Segment Open

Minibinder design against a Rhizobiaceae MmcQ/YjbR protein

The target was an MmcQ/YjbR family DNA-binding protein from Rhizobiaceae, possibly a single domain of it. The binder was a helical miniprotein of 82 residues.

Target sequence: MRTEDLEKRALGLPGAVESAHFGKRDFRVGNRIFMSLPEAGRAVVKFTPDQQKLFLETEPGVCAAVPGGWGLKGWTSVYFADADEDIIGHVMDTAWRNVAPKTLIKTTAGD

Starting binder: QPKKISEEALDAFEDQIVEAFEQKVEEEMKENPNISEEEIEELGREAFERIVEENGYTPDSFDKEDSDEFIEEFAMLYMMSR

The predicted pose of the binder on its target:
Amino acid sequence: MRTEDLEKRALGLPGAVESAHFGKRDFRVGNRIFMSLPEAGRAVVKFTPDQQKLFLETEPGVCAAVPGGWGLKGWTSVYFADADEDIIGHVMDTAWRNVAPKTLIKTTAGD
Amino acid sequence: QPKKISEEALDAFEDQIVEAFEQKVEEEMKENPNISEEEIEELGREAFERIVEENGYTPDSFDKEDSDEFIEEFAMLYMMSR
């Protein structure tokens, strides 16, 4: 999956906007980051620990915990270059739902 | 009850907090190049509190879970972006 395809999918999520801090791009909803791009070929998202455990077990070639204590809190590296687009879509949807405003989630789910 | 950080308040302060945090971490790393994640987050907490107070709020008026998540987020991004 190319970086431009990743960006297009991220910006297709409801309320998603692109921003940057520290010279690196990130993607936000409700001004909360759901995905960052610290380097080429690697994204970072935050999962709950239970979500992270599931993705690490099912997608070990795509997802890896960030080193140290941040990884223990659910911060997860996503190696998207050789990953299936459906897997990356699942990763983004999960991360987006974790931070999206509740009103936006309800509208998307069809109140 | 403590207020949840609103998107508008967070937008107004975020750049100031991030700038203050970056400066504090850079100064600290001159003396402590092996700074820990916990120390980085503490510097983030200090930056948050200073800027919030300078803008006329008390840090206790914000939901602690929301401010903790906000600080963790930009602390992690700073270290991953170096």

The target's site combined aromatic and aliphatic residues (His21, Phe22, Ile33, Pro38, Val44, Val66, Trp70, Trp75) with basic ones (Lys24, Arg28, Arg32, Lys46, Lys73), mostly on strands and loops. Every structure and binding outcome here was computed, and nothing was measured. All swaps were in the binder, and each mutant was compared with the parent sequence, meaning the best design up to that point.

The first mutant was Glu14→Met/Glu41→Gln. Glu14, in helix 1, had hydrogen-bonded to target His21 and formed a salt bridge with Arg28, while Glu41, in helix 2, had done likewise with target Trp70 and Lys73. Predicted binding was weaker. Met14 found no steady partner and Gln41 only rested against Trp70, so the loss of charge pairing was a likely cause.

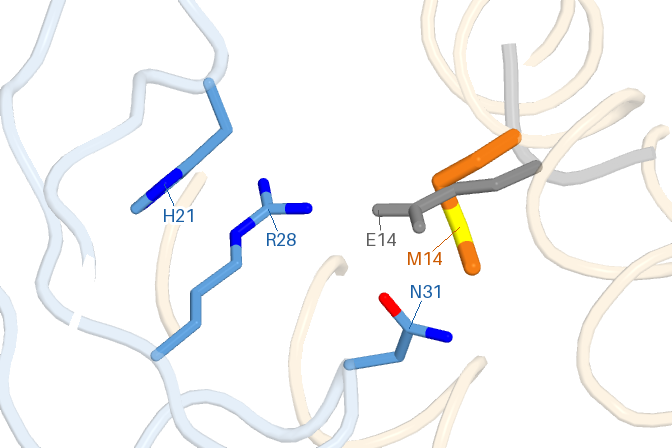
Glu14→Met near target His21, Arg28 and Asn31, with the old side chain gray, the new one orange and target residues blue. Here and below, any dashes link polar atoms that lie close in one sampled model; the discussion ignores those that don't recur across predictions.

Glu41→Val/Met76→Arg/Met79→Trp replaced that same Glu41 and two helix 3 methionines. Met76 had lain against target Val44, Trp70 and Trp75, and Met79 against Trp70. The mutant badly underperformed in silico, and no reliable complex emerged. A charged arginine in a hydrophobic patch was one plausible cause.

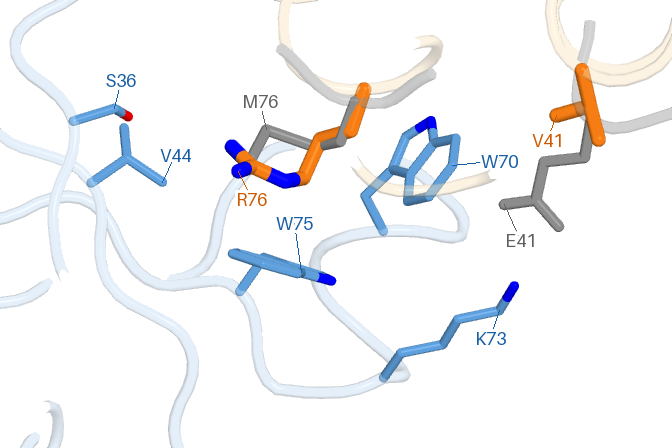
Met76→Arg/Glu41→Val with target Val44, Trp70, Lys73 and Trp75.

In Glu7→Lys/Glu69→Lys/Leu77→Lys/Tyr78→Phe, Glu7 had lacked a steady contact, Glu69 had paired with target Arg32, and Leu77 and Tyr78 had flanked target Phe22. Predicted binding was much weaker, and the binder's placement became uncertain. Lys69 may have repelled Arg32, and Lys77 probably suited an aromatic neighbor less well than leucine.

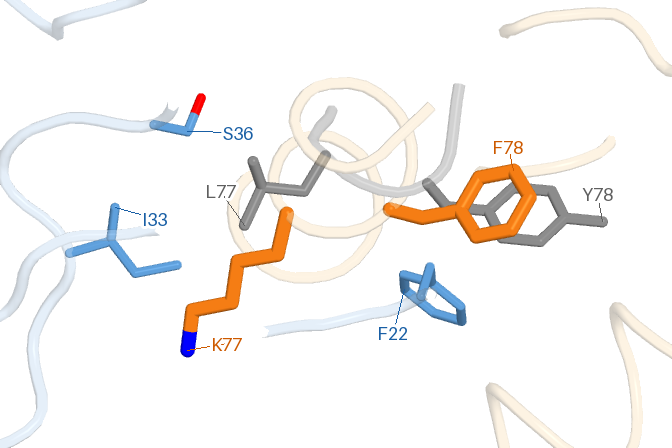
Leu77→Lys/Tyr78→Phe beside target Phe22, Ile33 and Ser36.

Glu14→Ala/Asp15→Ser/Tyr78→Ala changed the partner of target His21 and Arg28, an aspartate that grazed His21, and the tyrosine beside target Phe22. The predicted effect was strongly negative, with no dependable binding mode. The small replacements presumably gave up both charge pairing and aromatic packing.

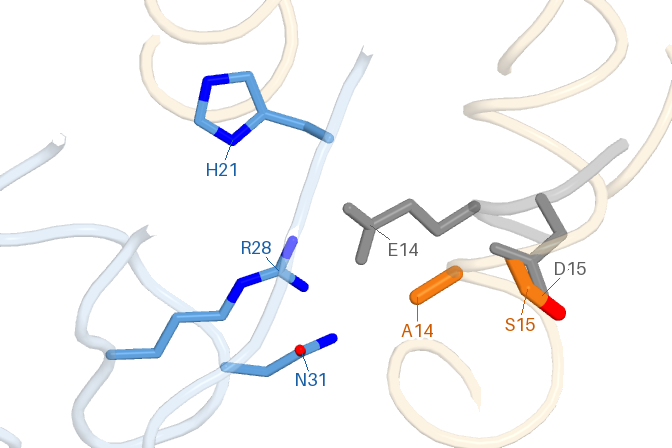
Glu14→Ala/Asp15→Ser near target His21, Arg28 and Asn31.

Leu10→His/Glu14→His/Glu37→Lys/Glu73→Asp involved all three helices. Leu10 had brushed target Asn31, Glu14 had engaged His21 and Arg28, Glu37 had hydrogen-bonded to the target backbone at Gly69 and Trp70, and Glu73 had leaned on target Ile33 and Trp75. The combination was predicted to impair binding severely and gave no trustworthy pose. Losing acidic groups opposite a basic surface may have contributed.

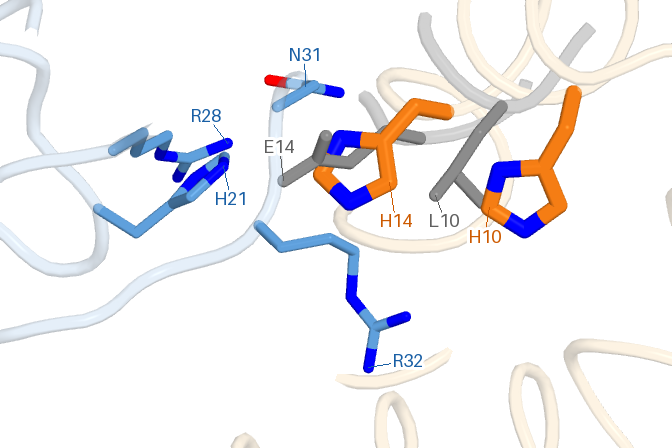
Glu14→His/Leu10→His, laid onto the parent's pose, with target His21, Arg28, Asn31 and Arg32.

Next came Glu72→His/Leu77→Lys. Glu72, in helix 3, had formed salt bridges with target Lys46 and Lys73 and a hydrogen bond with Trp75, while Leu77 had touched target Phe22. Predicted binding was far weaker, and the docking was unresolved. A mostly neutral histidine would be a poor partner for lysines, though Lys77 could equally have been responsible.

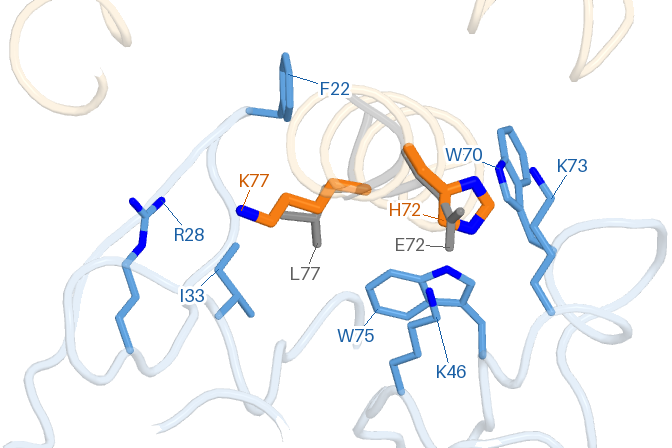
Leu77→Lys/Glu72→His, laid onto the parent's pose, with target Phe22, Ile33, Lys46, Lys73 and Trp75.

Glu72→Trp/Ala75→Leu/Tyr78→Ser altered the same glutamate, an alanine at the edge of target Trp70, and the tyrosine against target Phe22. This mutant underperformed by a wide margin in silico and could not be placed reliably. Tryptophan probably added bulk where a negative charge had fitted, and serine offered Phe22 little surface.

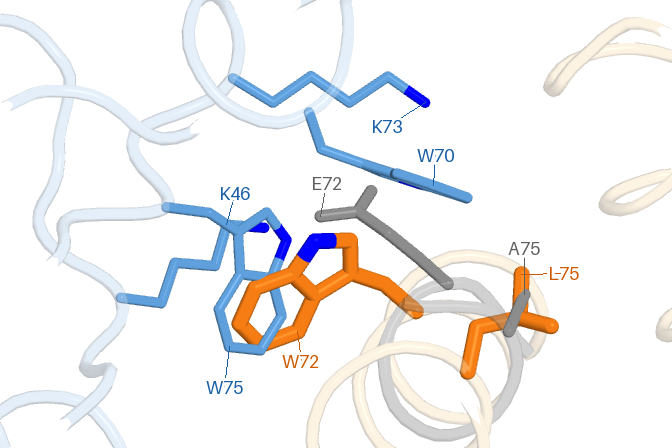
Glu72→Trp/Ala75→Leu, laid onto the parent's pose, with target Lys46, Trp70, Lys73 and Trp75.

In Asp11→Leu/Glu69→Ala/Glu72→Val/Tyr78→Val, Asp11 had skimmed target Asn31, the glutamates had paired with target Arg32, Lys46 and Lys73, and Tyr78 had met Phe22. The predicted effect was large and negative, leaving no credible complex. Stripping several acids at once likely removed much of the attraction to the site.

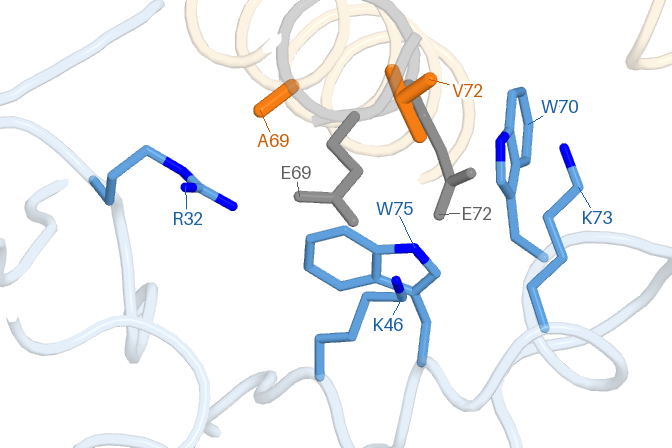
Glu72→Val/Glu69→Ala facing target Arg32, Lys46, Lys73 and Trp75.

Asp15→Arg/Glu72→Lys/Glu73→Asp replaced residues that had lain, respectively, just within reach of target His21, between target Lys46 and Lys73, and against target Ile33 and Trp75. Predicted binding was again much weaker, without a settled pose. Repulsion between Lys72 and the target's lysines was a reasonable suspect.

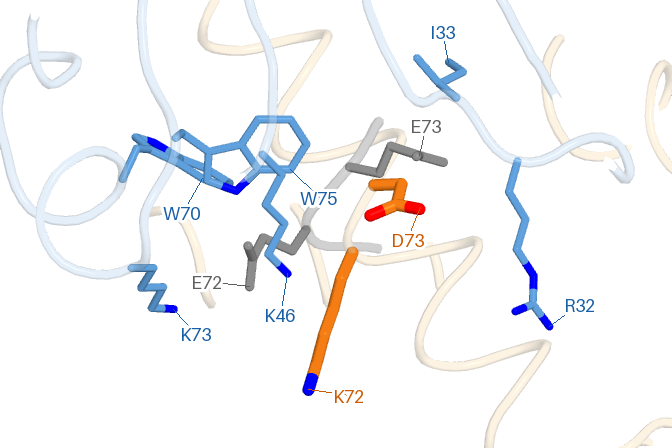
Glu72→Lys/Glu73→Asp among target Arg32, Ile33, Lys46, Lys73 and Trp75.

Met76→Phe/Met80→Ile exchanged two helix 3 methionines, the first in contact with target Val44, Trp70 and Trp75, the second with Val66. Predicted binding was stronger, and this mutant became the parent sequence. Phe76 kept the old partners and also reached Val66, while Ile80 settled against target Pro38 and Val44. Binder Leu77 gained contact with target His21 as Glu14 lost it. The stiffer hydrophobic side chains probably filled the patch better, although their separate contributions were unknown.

Segment Closed

- **Problem details**: Once you have counted every line in the listing that holds the string "MRTEDLEKRALGLPGAVESAHFGKRDFRVGNRIFMSLPEAGRAVVKFTPDQQKLFLETEPGVCAAVPGGWGLKGWTSVYFADADEDIIGHVMDTAWRNVAPKTLIKTTAGD", give that number and nothing else.

- **Exercise answer**: 2